When you retype the entries, keep each one exact and leave out the pictures.

%%

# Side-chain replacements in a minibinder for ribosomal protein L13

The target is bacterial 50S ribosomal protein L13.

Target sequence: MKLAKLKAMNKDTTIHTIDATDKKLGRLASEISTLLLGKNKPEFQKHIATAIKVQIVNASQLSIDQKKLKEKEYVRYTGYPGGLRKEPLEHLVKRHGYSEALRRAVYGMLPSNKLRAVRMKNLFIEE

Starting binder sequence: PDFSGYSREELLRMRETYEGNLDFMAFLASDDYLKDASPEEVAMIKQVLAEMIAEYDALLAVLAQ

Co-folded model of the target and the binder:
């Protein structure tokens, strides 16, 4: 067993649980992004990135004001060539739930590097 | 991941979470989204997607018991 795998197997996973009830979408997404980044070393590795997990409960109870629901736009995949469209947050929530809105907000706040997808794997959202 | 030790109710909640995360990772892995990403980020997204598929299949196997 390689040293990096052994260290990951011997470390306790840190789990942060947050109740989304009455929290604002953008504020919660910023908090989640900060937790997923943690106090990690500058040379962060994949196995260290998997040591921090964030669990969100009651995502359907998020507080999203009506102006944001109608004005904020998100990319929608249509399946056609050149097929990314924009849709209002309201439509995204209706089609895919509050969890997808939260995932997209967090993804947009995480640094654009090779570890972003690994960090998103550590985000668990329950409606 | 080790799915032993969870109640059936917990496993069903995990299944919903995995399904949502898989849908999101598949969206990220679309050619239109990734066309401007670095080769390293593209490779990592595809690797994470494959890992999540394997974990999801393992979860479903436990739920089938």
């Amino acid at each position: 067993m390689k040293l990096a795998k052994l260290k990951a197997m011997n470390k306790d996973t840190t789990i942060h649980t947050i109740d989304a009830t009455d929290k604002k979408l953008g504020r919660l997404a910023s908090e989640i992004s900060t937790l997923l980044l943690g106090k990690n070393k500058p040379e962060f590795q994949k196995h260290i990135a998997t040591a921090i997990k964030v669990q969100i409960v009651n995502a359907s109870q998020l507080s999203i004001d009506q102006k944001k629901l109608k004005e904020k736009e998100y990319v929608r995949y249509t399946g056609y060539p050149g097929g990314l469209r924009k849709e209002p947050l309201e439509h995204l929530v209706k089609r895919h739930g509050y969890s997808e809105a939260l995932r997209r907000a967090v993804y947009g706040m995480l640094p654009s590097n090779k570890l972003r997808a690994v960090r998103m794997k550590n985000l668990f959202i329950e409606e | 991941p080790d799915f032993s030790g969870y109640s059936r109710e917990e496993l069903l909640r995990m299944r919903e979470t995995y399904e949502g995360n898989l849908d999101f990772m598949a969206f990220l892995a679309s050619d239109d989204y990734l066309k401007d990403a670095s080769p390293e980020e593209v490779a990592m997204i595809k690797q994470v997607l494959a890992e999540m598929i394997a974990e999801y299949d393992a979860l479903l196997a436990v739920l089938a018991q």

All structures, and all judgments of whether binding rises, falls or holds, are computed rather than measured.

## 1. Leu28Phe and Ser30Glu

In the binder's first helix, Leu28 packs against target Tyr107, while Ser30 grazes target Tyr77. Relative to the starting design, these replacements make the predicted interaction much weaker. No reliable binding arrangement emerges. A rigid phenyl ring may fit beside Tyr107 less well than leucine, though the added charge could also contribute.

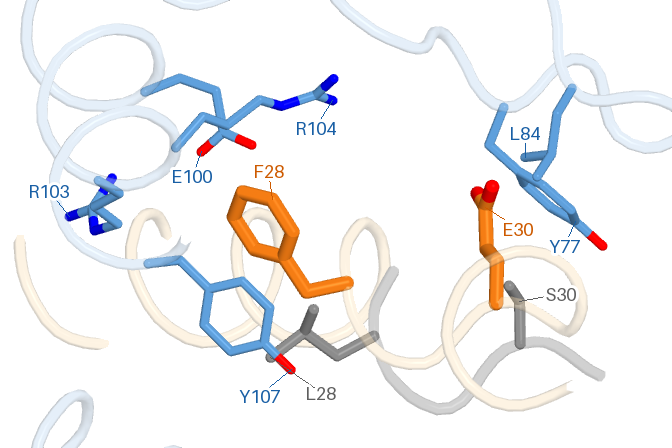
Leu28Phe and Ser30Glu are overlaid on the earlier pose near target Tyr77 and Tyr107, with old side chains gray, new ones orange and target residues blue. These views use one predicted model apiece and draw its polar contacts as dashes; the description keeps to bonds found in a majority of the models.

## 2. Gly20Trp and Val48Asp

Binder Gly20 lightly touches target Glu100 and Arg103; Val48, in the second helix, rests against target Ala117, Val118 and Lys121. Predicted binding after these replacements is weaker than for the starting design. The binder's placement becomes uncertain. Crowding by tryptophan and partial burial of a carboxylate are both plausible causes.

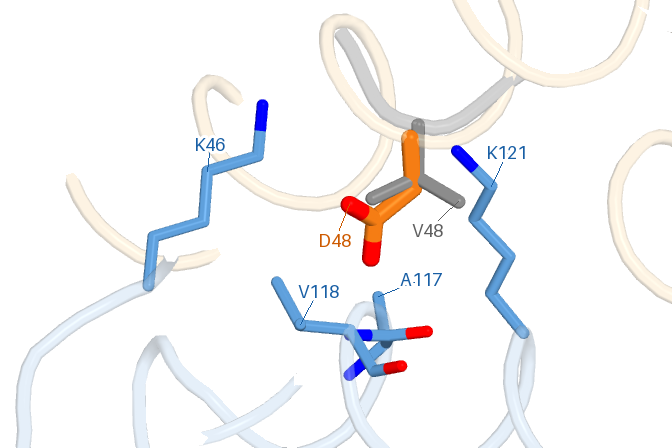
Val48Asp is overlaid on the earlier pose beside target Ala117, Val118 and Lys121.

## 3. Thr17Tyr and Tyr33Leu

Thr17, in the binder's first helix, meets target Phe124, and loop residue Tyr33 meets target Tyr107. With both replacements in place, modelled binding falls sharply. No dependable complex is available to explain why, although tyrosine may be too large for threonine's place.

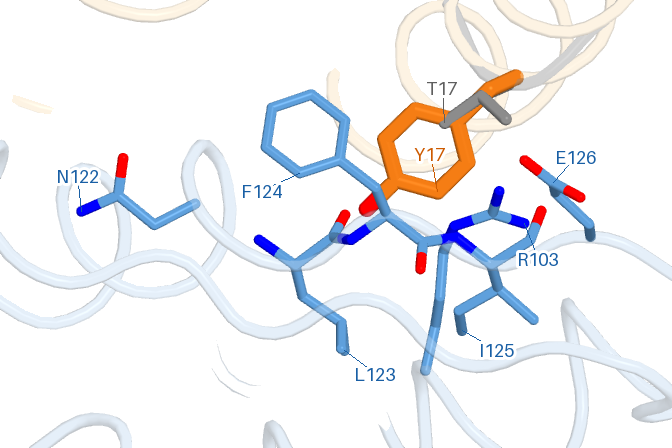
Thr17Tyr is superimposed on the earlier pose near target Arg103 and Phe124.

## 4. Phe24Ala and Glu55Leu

%%

## Written response
# Side-chain replacements in a minibinder for ribosomal protein L13

The target is bacterial 50S ribosomal protein L13.

Target sequence: MKLAKLKAMNKDTTIHTIDATDKKLGRLASEISTLLLGKNKPEFQKHIATAIKVQIVNASQLSIDQKKLKEKEYVRYTGYPGGLRKEPLEHLVKRHGYSEALRRAVYGMLPSNKLRAVRMKNLFIEE

Starting binder sequence: PDFSGYSREELLRMRETYEGNLDFMAFLASDDYLKDASPEEVAMIKQVLAEMIAEYDALLAVLAQ

Co-folded model of the target and the binder:
């Protein structure tokens, strides 16, 4: 067993649980992004990135004001060539739930590097 | 991941979470989204997607018991 795998197997996973009830979408997404980044070393590795997990409960109870629901736009995949469209947050929530809105907000706040997808794997959202 | 030790109710909640995360990772892995990403980020997204598929299949196997 390689040293990096052994260290990951011997470390306790840190789990942060947050109740989304009455929290604002953008504020919660910023908090989640900060937790997923943690106090990690500058040379962060994949196995260290998997040591921090964030669990969100009651995502359907998020507080999203009506102006944001109608004005904020998100990319929608249509399946056609050149097929990314924009849709209002309201439509995204209706089609895919509050969890997808939260995932997209967090993804947009995480640094654009090779570890972003690994960090998103550590985000668990329950409606 | 080790799915032993969870109640059936917990496993069903995990299944919903995995399904949502898989849908999101598949969206990220679309050619239109990734066309401007670095080769390293593209490779990592595809690797994470494959890992999540394997974990999801393992979860479903436990739920089938």
């Amino acid at each position: 067993m390689k040293l990096a795998k052994l260290k990951a197997m011997n470390k306790d996973t840190t789990i942060h649980t947050i109740d989304a009830t009455d929290k604002k979408l953008g504020r919660l997404a910023s908090e989640i992004s900060t937790l997923l980044l943690g106090k990690n070393k500058p040379e962060f590795q994949k196995h260290i990135a998997t040591a921090i997990k964030v669990q969100i409960v009651n995502a359907s109870q998020l507080s999203i004001d009506q102006k944001k629901l109608k004005e904020k736009e998100y990319v929608r995949y249509t399946g056609y060539p050149g097929g990314l469209r924009k849709e209002p947050l309201e439509h995204l929530v209706k089609r895919h739930g509050y969890s997808e809105a939260l995932r997209r907000a967090v993804y947009g706040m995480l640094p654009s590097n090779k570890l972003r997808a690994v960090r998103m794997k550590n985000l668990f959202i329950e409606e | 991941p080790d799915f032993s030790g969870y109640s059936r109710e917990e496993l069903l909640r995990m299944r919903e979470t995995y399904e949502g995360n898989l849908d999101f990772m598949a969206f990220l892995a679309s050619d239109d989204y990734l066309k401007d990403a670095s080769p390293e980020e593209v490779a990592m997204i595809k690797q994470v997607l494959a890992e999540m598929i394997a974990e999801y299949d393992a979860l479903l196997a436990v739920l089938a018991q």

All structures, and all judgments of whether binding rises, falls or holds, are computed rather than measured.

## 1. Leu28Phe and Ser30Glu

In the binder's first helix, Leu28 packs against target Tyr107, while Ser30 grazes target Tyr77. Relative to the starting design, these replacements make the predicted interaction much weaker. No reliable binding arrangement emerges. A rigid phenyl ring may fit beside Tyr107 less well than leucine, though the added charge could also contribute.

Leu28Phe and Ser30Glu are overlaid on the earlier pose near target Tyr77 and Tyr107, with old side chains gray, new ones orange and target residues blue. These views use one predicted model apiece and draw its polar contacts as dashes; the description keeps to bonds found in a majority of the models.

## 2. Gly20Trp and Val48Asp

Binder Gly20 lightly touches target Glu100 and Arg103; Val48, in the second helix, rests against target Ala117, Val118 and Lys121. Predicted binding after these replacements is weaker than for the starting design. The binder's placement becomes uncertain. Crowding by tryptophan and partial burial of a carboxylate are both plausible causes.

Val48Asp is overlaid on the earlier pose beside target Ala117, Val118 and Lys121.

## 3. Thr17Tyr and Tyr33Leu

Thr17, in the binder's first helix, meets target Phe124, and loop residue Tyr33 meets target Tyr107. With both replacements in place, modelled binding falls sharply. No dependable complex is available to explain why, although tyrosine may be too large for threonine's place.

Thr17Tyr is superimposed on the earlier pose near target Arg103 and Phe124.

## 4. Phe24Ala and Glu55Leu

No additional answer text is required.